- Task goal -
In the copy, include every record below exactly as it appears, but no pictures.

- Available records -
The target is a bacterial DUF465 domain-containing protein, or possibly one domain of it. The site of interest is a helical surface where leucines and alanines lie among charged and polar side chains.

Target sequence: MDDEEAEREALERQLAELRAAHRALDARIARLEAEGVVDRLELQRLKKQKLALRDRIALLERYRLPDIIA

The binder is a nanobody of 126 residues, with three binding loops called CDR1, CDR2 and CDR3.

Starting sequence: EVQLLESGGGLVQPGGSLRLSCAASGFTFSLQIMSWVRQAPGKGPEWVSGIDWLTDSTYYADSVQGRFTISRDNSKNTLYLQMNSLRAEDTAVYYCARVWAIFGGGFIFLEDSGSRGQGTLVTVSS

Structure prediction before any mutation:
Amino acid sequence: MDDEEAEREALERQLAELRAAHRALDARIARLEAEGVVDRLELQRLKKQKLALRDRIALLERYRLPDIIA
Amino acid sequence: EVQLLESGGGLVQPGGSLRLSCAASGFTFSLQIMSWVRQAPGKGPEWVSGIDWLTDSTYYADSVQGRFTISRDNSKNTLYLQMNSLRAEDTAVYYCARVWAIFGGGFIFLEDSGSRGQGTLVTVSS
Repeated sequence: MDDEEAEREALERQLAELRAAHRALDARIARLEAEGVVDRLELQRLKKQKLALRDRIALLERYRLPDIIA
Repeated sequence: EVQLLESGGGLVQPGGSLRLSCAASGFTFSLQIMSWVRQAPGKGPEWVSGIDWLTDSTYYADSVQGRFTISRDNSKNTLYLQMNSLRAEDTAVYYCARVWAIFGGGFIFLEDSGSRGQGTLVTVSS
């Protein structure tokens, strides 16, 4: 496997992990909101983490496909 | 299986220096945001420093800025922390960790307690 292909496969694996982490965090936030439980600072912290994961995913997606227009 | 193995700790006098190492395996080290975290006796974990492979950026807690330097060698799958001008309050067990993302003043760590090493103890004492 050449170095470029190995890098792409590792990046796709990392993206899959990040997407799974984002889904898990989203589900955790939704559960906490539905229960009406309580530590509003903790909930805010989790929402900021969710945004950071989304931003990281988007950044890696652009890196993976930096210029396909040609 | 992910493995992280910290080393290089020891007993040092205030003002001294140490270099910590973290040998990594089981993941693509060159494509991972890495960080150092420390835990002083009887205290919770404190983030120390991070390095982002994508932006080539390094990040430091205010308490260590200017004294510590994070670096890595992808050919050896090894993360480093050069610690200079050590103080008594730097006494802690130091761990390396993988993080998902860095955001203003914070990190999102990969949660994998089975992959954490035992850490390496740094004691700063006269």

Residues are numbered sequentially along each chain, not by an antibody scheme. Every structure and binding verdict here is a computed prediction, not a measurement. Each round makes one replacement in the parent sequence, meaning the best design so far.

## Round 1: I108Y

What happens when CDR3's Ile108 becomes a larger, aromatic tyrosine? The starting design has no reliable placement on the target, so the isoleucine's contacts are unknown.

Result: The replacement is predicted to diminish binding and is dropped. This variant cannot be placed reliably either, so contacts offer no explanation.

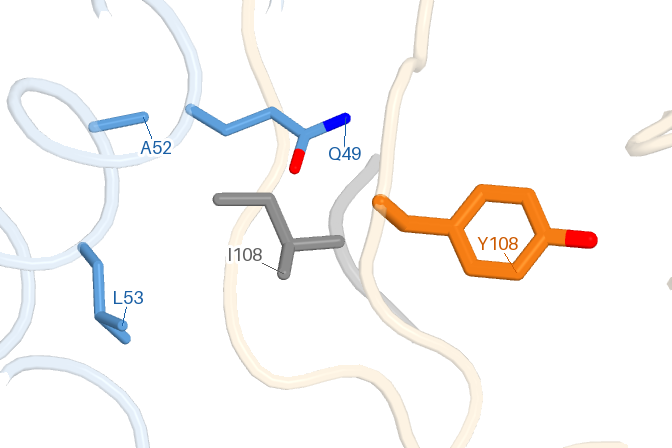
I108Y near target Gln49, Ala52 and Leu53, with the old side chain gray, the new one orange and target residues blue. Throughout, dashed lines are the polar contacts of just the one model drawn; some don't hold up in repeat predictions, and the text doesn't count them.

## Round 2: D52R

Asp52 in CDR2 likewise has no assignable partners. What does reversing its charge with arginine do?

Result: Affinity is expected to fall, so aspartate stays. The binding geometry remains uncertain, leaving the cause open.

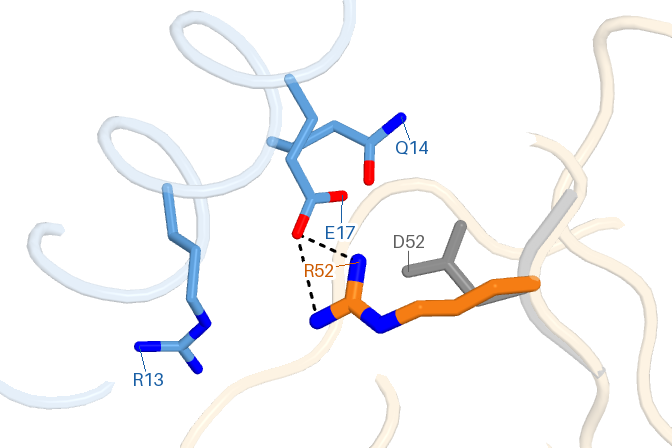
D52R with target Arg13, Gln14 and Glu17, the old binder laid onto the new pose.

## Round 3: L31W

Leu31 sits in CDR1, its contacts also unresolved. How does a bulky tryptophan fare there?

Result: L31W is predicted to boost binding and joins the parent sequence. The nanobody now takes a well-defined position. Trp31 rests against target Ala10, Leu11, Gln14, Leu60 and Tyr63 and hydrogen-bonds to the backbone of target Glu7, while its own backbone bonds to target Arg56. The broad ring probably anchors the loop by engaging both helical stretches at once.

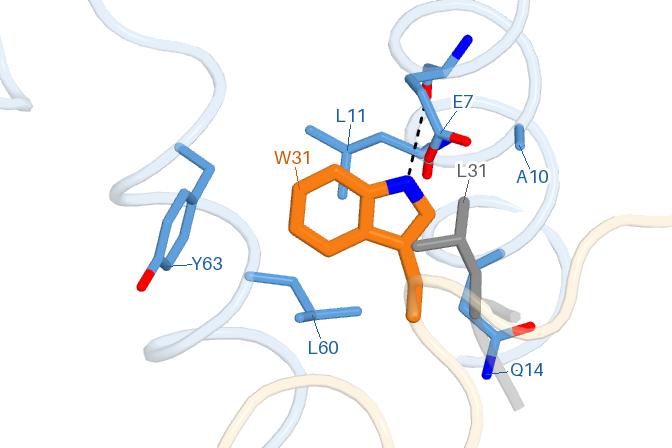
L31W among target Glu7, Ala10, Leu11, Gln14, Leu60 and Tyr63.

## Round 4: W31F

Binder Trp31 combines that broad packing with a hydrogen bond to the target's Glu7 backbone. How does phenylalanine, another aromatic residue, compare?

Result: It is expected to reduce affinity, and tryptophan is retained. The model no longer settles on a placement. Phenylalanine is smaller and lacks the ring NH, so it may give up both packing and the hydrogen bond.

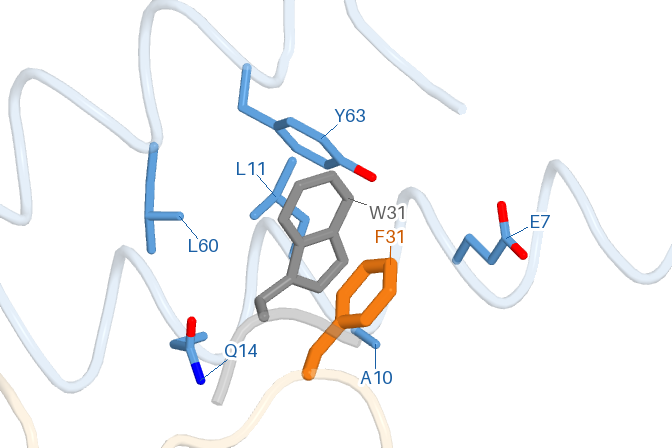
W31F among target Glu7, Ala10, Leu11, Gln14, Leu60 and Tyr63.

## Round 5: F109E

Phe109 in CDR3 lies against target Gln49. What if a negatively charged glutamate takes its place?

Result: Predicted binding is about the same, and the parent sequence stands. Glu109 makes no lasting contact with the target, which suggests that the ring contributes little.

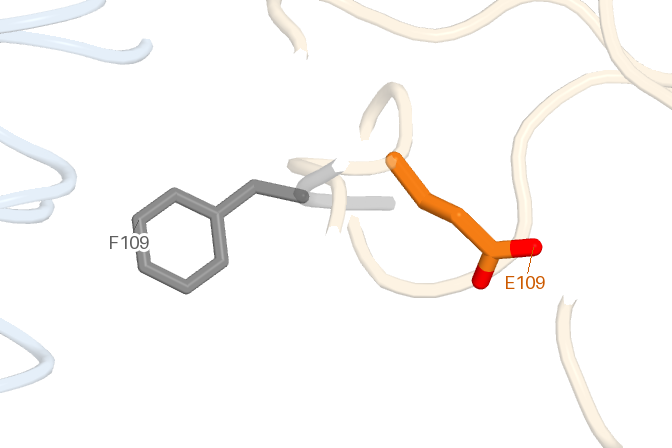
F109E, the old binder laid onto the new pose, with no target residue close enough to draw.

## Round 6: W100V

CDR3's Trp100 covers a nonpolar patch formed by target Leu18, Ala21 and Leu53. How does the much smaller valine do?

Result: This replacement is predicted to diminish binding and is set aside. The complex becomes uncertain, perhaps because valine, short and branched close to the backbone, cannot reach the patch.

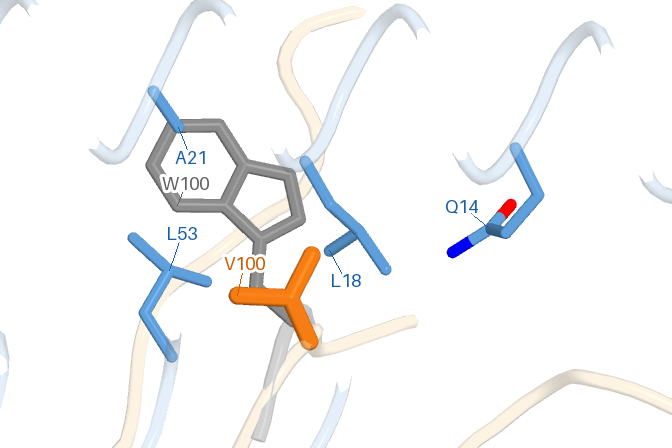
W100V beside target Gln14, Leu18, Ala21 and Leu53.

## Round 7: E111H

- Task response -
The target is a bacterial DUF465 domain-containing protein, or possibly one domain of it. The site of interest is a helical surface where leucines and alanines lie among charged and polar side chains.

Target sequence: MDDEEAEREALERQLAELRAAHRALDARIARLEAEGVVDRLELQRLKKQKLALRDRIALLERYRLPDIIA

The binder is a nanobody of 126 residues, with three binding loops called CDR1, CDR2 and CDR3.

Starting sequence: EVQLLESGGGLVQPGGSLRLSCAASGFTFSLQIMSWVRQAPGKGPEWVSGIDWLTDSTYYADSVQGRFTISRDNSKNTLYLQMNSLRAEDTAVYYCARVWAIFGGGFIFLEDSGSRGQGTLVTVSS

Structure prediction before any mutation:
Amino acid sequence: MDDEEAEREALERQLAELRAAHRALDARIARLEAEGVVDRLELQRLKKQKLALRDRIALLERYRLPDIIA
Amino acid sequence: EVQLLESGGGLVQPGGSLRLSCAASGFTFSLQIMSWVRQAPGKGPEWVSGIDWLTDSTYYADSVQGRFTISRDNSKNTLYLQMNSLRAEDTAVYYCARVWAIFGGGFIFLEDSGSRGQGTLVTVSS
Repeated sequence: MDDEEAEREALERQLAELRAAHRALDARIARLEAEGVVDRLELQRLKKQKLALRDRIALLERYRLPDIIA
Repeated sequence: EVQLLESGGGLVQPGGSLRLSCAASGFTFSLQIMSWVRQAPGKGPEWVSGIDWLTDSTYYADSVQGRFTISRDNSKNTLYLQMNSLRAEDTAVYYCARVWAIFGGGFIFLEDSGSRGQGTLVTVSS
């Protein structure tokens, strides 16, 4: 496997992990909101983490496909 | 299986220096945001420093800025922390960790307690 292909496969694996982490965090936030439980600072912290994961995913997606227009 | 193995700790006098190492395996080290975290006796974990492979950026807690330097060698799958001008309050067990993302003043760590090493103890004492 050449170095470029190995890098792409590792990046796709990392993206899959990040997407799974984002889904898990989203589900955790939704559960906490539905229960009406309580530590509003903790909930805010989790929402900021969710945004950071989304931003990281988007950044890696652009890196993976930096210029396909040609 | 992910493995992280910290080393290089020891007993040092205030003002001294140490270099910590973290040998990594089981993941693509060159494509991972890495960080150092420390835990002083009887205290919770404190983030120390991070390095982002994508932006080539390094990040430091205010308490260590200017004294510590994070670096890595992808050919050896090894993360480093050069610690200079050590103080008594730097006494802690130091761990390396993988993080998902860095955001203003914070990190999102990969949660994998089975992959954490035992850490390496740094004691700063006269």

Residues are numbered sequentially along each chain, not by an antibody scheme. Every structure and binding verdict here is a computed prediction, not a measurement. Each round makes one replacement in the parent sequence, meaning the best design so far.

## Round 1: I108Y

What happens when CDR3's Ile108 becomes a larger, aromatic tyrosine? The starting design has no reliable placement on the target, so the isoleucine's contacts are unknown.

Result: The replacement is predicted to diminish binding and is dropped. This variant cannot be placed reliably either, so contacts offer no explanation.

I108Y near target Gln49, Ala52 and Leu53, with the old side chain gray, the new one orange and target residues blue. Throughout, dashed lines are the polar contacts of just the one model drawn; some don't hold up in repeat predictions, and the text doesn't count them.

## Round 2: D52R

Asp52 in CDR2 likewise has no assignable partners. What does reversing its charge with arginine do?

Result: Affinity is expected to fall, so aspartate stays. The binding geometry remains uncertain, leaving the cause open.

D52R with target Arg13, Gln14 and Glu17, the old binder laid onto the new pose.

## Round 3: L31W

Leu31 sits in CDR1, its contacts also unresolved. How does a bulky tryptophan fare there?

Result: L31W is predicted to boost binding and joins the parent sequence. The nanobody now takes a well-defined position. Trp31 rests against target Ala10, Leu11, Gln14, Leu60 and Tyr63 and hydrogen-bonds to the backbone of target Glu7, while its own backbone bonds to target Arg56. The broad ring probably anchors the loop by engaging both helical stretches at once.

L31W among target Glu7, Ala10, Leu11, Gln14, Leu60 and Tyr63.

## Round 4: W31F

Binder Trp31 combines that broad packing with a hydrogen bond to the target's Glu7 backbone. How does phenylalanine, another aromatic residue, compare?

Result: It is expected to reduce affinity, and tryptophan is retained. The model no longer settles on a placement. Phenylalanine is smaller and lacks the ring NH, so it may give up both packing and the hydrogen bond.

W31F among target Glu7, Ala10, Leu11, Gln14, Leu60 and Tyr63.

## Round 5: F109E

Phe109 in CDR3 lies against target Gln49. What if a negatively charged glutamate takes its place?

Result: Predicted binding is about the same, and the parent sequence stands. Glu109 makes no lasting contact with the target, which suggests that the ring contributes little.

F109E, the old binder laid onto the new pose, with no target residue close enough to draw.

## Round 6: W100V

CDR3's Trp100 covers a nonpolar patch formed by target Leu18, Ala21 and Leu53. How does the much smaller valine do?

Result: This replacement is predicted to diminish binding and is set aside. The complex becomes uncertain, perhaps because valine, short and branched close to the backbone, cannot reach the patch.

W100V beside target Gln14, Leu18, Ala21 and Leu53.

## Round 7: E111H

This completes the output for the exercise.